新疆舞作品《西域之火》是由趙帥創作,并由趙帥、美哈阿依地拉熱·多里孔在第十屆桃李杯演出收錄在舞蹈作品庫的藝術舞蹈分類中,是一個女子獨舞。獨舞《西域之火》在第十屆桃李杯民族民間舞作品中榮獲第十屆桃李杯二等獎,這個作品的顏色歸類為黑色、紅色。
火的象征意義:世界上所有拜火的民族對火都持有相同的觀念、特征,即把火的物質特性神秘化,擬人化,他們認為火不僅僅可以給人類帶來光和熱,而重要的是,火是光明、幸福、愛之神,具有驅散黑暗和一切鬼邪的威力。當然也有部分民族因雷電與火山給人類所造成的巨大災難,認為火又有著兇狠殘暴的惡魔形象,并象征著不幸與災難。
火是清潔的源泉和象征,“它”具有使一切東西純潔的能力,它具有把自己的純潔傳給別人的能力。他們堅信“萬事萬物是被火所凈化”,當使者對王公們或任何人來到他們那里時,無論是誰,都被強迫攜帶著他們帶來的禮物,在兩堆火之間通過,以便加以凈化,以免他們可能施行了巫術,或者帶來了毒物或任何別的有害東西。由于把火作為凈潔之神來崇拜,所以西域許多民族在歷史上都實行火葬。在突撅語系民族的萬神殿中,火和陽光不僅是善之神,慈祥的就像母親一般給人溫暖和光明,受到人們的敬拜,而且也是兇狠殘暴的惡魔形象。所以“火”象征著光明與希望,同時也象征著兇狠殘暴。火的惡魔形象先于火的善神形象。
維吾爾族舞蹈《西域之火》開頭強調昂首挺胸、立腰拔背而產生的立感,給人一種高傲、挺拔、外向的感覺。
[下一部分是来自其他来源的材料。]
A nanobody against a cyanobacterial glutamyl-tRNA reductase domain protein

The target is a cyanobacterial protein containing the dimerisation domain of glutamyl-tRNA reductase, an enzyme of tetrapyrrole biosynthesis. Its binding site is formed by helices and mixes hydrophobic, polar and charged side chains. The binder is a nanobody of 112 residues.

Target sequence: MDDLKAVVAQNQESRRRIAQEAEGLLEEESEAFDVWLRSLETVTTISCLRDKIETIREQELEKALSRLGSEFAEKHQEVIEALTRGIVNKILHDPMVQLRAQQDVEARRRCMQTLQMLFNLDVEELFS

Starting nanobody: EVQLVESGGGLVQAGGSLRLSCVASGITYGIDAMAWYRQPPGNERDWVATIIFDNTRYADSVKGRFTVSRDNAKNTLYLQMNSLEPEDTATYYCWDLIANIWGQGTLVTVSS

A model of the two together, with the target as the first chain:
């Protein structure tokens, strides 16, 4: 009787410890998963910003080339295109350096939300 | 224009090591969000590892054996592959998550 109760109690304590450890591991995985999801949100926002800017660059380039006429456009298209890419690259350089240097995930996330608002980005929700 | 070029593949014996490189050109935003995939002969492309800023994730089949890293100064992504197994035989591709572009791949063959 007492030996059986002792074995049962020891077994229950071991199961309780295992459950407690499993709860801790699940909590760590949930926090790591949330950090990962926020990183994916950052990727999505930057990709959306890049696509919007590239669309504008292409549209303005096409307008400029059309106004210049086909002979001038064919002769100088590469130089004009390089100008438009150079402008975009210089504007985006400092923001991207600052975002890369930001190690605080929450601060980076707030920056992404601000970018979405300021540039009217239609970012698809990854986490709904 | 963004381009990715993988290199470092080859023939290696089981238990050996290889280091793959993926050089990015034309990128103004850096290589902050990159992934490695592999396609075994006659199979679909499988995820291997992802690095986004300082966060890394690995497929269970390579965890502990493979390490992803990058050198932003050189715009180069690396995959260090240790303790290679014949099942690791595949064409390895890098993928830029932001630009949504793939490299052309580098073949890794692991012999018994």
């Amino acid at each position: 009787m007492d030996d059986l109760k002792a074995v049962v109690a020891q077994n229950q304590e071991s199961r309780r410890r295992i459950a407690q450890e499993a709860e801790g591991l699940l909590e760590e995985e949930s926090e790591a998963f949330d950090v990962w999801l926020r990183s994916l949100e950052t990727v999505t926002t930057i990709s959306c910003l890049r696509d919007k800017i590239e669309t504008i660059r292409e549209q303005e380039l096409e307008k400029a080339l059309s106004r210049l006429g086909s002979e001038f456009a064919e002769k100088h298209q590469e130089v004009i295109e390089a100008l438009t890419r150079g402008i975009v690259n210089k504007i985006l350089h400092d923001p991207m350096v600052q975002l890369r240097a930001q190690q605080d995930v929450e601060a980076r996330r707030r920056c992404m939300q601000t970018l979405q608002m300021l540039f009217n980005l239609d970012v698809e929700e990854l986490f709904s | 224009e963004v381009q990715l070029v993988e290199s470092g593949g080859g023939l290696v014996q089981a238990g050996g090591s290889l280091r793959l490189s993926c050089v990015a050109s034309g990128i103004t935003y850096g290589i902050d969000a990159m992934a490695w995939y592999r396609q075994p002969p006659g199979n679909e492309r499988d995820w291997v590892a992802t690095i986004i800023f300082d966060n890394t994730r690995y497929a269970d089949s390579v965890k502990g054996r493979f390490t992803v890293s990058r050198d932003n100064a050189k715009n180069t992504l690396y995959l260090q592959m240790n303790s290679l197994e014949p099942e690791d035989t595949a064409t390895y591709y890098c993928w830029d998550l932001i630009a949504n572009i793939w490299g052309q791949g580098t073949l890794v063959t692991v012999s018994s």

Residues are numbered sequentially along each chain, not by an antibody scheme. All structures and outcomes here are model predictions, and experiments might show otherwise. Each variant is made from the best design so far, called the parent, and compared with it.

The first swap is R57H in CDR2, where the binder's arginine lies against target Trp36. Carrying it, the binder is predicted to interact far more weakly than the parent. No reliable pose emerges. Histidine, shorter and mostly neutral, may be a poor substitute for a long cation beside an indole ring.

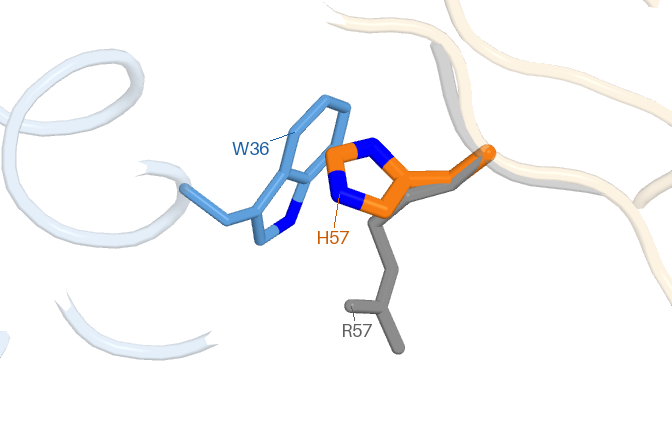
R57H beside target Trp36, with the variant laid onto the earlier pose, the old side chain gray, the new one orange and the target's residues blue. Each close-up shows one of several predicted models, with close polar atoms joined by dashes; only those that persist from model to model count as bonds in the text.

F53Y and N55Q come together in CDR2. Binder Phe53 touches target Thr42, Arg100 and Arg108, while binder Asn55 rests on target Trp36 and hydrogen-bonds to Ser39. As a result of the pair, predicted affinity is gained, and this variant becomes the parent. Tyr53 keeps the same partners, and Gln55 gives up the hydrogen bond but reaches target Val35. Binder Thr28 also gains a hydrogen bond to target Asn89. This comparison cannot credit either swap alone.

這一體態的形成是經由維吾爾族的第一舞人,杰出的舞蹈家、教育家康巴汗的規范而形成的,康巴汗把在蘇聯學習的芭蕾舞科學的訓練方法及開、蹦、直的形態特點,用來整理自己民族的舞蹈與維吾爾族舞蹈相結合,逐步建立一套較為完整的體系,使得維吾爾族舞蹈不僅具有東方沉穩的含蓄之美,也具備了西方直立向上的美感,《西域之火》中的動作運用頭部和手腕通過移頸、頭部的搖、挑和手部的翻腕、繞腕、擊腕等豐富多變的動作,其間膝部規律性和連續顫動和變換動作時一瞬間的微顫,使其動作銜接自然瀟灑、柔和優美,《西域之火》舞蹈中多處運用彈指頭、翻腕子等一系列的小裝飾和中間昂首挺胸、從頭肩腰臂肘膝腳這些動作傳神的眼神中,形成了維吾爾族舞蹈的特點(熱情、穩重、細膩的風格特點)。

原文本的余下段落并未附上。